Copy the records below, from the line containing "It is predicted to be slightly beneficial, and" through the last line; leave out pictures.

** DATA PROVIDED follows **

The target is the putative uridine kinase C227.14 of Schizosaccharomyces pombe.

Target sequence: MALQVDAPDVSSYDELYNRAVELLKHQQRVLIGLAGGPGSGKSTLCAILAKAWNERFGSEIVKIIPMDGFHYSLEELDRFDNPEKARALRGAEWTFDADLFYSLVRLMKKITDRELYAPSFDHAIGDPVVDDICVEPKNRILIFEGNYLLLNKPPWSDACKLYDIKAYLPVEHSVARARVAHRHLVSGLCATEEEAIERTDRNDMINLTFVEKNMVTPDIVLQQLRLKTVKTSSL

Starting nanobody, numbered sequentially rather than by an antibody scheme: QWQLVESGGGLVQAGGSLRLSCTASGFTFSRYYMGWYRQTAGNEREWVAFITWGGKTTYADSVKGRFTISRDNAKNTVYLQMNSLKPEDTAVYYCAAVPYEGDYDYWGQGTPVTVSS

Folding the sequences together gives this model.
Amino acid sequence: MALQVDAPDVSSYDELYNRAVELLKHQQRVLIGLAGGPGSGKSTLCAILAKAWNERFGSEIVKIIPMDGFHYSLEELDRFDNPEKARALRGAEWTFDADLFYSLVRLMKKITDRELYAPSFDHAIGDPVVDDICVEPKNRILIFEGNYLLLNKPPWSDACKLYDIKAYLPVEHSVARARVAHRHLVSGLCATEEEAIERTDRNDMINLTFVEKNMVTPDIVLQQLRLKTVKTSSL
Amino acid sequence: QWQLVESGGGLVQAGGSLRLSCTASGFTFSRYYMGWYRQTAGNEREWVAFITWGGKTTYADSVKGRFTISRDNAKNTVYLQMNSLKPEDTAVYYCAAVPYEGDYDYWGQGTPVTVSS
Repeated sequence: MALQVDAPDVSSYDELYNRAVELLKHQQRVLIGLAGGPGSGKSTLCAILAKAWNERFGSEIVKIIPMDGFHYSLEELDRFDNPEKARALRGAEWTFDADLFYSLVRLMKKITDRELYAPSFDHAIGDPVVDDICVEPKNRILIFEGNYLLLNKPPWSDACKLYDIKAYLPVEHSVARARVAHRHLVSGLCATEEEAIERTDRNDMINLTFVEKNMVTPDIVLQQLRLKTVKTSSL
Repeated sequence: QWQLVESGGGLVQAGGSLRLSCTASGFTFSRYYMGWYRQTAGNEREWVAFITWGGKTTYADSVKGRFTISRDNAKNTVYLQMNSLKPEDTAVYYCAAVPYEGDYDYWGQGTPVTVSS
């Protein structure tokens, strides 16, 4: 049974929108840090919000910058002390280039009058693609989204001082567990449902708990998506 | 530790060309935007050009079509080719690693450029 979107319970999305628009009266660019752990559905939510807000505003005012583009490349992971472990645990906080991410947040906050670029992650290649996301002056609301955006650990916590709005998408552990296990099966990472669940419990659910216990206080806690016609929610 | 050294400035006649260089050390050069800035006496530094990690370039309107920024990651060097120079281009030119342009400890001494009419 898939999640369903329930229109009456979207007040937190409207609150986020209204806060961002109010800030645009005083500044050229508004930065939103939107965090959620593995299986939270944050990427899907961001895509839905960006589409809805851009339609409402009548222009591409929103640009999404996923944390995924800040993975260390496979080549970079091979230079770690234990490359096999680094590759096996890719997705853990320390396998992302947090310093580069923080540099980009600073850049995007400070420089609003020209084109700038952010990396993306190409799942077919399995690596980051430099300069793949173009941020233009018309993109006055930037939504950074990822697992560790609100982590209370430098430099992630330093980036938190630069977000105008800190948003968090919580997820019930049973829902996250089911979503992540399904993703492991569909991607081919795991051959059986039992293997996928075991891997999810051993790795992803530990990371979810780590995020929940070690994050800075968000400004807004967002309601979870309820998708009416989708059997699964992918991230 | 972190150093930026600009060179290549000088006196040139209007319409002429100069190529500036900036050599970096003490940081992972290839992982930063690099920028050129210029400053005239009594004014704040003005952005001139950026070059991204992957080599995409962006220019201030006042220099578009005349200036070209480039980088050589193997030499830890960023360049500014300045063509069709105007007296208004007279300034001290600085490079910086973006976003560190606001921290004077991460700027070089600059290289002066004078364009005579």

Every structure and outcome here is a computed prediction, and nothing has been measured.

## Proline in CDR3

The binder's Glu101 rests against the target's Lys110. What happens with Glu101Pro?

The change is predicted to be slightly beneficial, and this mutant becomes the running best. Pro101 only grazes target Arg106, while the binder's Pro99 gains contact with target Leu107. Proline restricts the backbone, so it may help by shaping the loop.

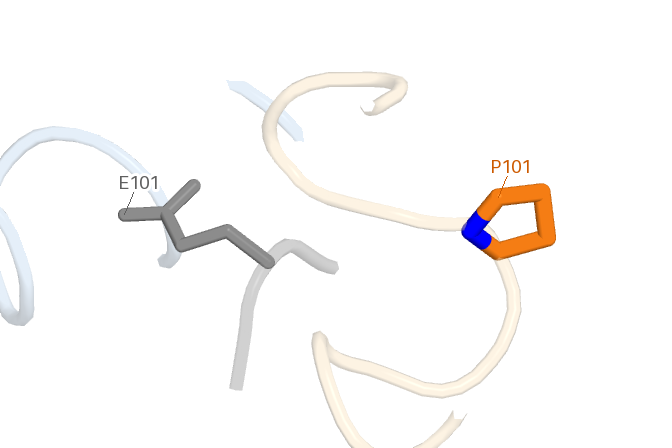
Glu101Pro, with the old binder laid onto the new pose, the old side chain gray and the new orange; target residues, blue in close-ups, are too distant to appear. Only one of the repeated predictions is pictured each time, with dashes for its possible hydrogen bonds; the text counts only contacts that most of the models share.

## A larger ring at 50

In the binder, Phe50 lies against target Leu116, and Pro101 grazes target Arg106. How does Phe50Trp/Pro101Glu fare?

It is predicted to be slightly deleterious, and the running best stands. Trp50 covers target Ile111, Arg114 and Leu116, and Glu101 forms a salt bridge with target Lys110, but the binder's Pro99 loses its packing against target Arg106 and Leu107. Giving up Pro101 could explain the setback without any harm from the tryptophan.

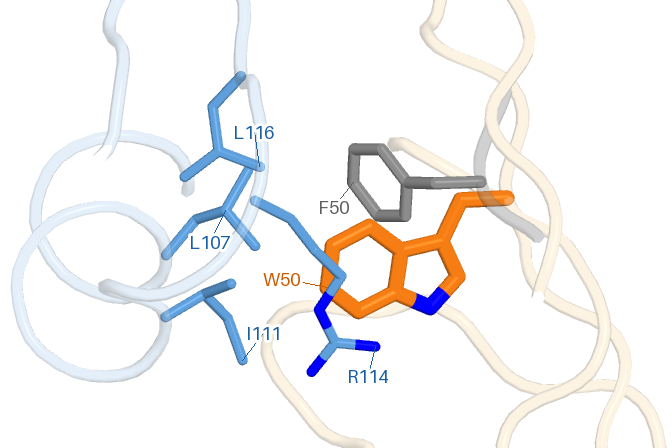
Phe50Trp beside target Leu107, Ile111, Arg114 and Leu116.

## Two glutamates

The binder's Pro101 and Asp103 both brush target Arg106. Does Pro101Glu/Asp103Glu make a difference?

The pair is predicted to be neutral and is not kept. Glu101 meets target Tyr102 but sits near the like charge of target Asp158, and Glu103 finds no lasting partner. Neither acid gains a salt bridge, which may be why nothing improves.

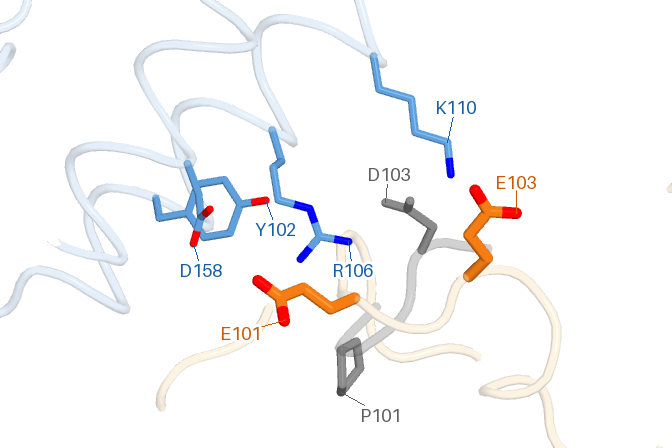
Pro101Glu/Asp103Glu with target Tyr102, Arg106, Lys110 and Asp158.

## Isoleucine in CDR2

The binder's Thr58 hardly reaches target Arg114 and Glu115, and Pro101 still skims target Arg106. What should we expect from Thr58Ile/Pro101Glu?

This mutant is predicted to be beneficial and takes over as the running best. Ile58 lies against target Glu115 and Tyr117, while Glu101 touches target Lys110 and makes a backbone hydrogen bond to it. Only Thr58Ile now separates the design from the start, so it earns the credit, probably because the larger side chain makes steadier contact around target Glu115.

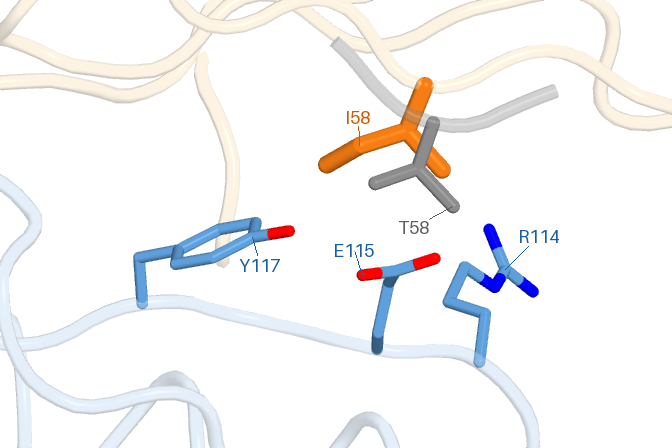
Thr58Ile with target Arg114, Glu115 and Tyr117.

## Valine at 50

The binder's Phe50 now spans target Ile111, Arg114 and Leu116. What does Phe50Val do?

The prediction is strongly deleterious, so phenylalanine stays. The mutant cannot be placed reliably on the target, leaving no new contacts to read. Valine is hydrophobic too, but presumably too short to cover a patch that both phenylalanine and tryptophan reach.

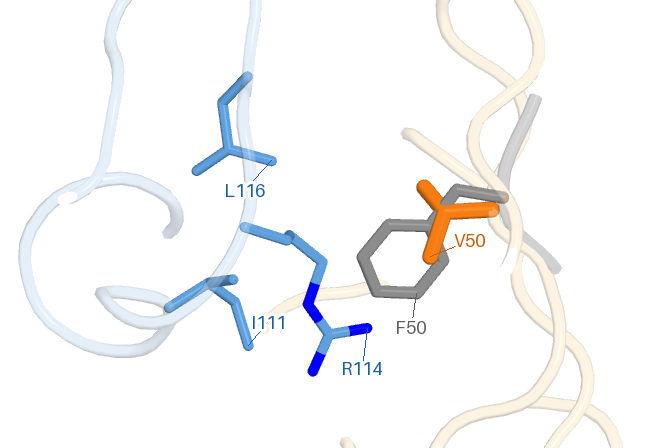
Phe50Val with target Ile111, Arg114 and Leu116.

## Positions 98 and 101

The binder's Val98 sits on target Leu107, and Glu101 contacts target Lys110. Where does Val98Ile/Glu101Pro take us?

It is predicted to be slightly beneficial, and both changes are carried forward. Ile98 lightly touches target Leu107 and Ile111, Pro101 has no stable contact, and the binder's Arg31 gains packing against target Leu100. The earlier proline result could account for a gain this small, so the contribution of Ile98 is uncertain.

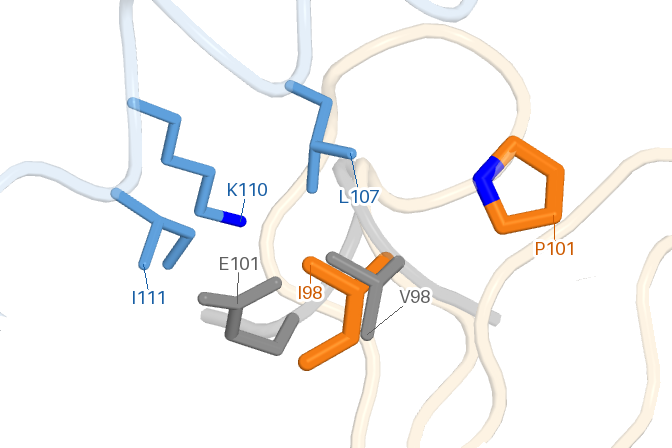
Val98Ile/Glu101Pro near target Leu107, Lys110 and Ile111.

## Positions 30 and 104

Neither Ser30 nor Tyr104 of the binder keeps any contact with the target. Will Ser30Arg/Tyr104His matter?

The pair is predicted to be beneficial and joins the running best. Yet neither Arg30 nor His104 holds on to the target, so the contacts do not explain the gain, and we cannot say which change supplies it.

** End of DATA PROVIDED **

RESULT:
It is predicted to be slightly beneficial, and both changes are carried forward. Ile98 lightly touches target Leu107 and Ile111, Pro101 has no stable contact, and the binder's Arg31 gains packing against target Leu100. The earlier proline result could account for a gain this small, so the contribution of Ile98 is uncertain.

Val98Ile/Glu101Pro near target Leu107, Lys110 and Ile111.

## Positions 30 and 104

Neither Ser30 nor Tyr104 of the binder keeps any contact with the target. Will Ser30Arg/Tyr104His matter?

The pair is predicted to be beneficial and joins the running best. Yet neither Arg30 nor His104 holds on to the target, so the contacts do not explain the gain, and we cannot say which change supplies it.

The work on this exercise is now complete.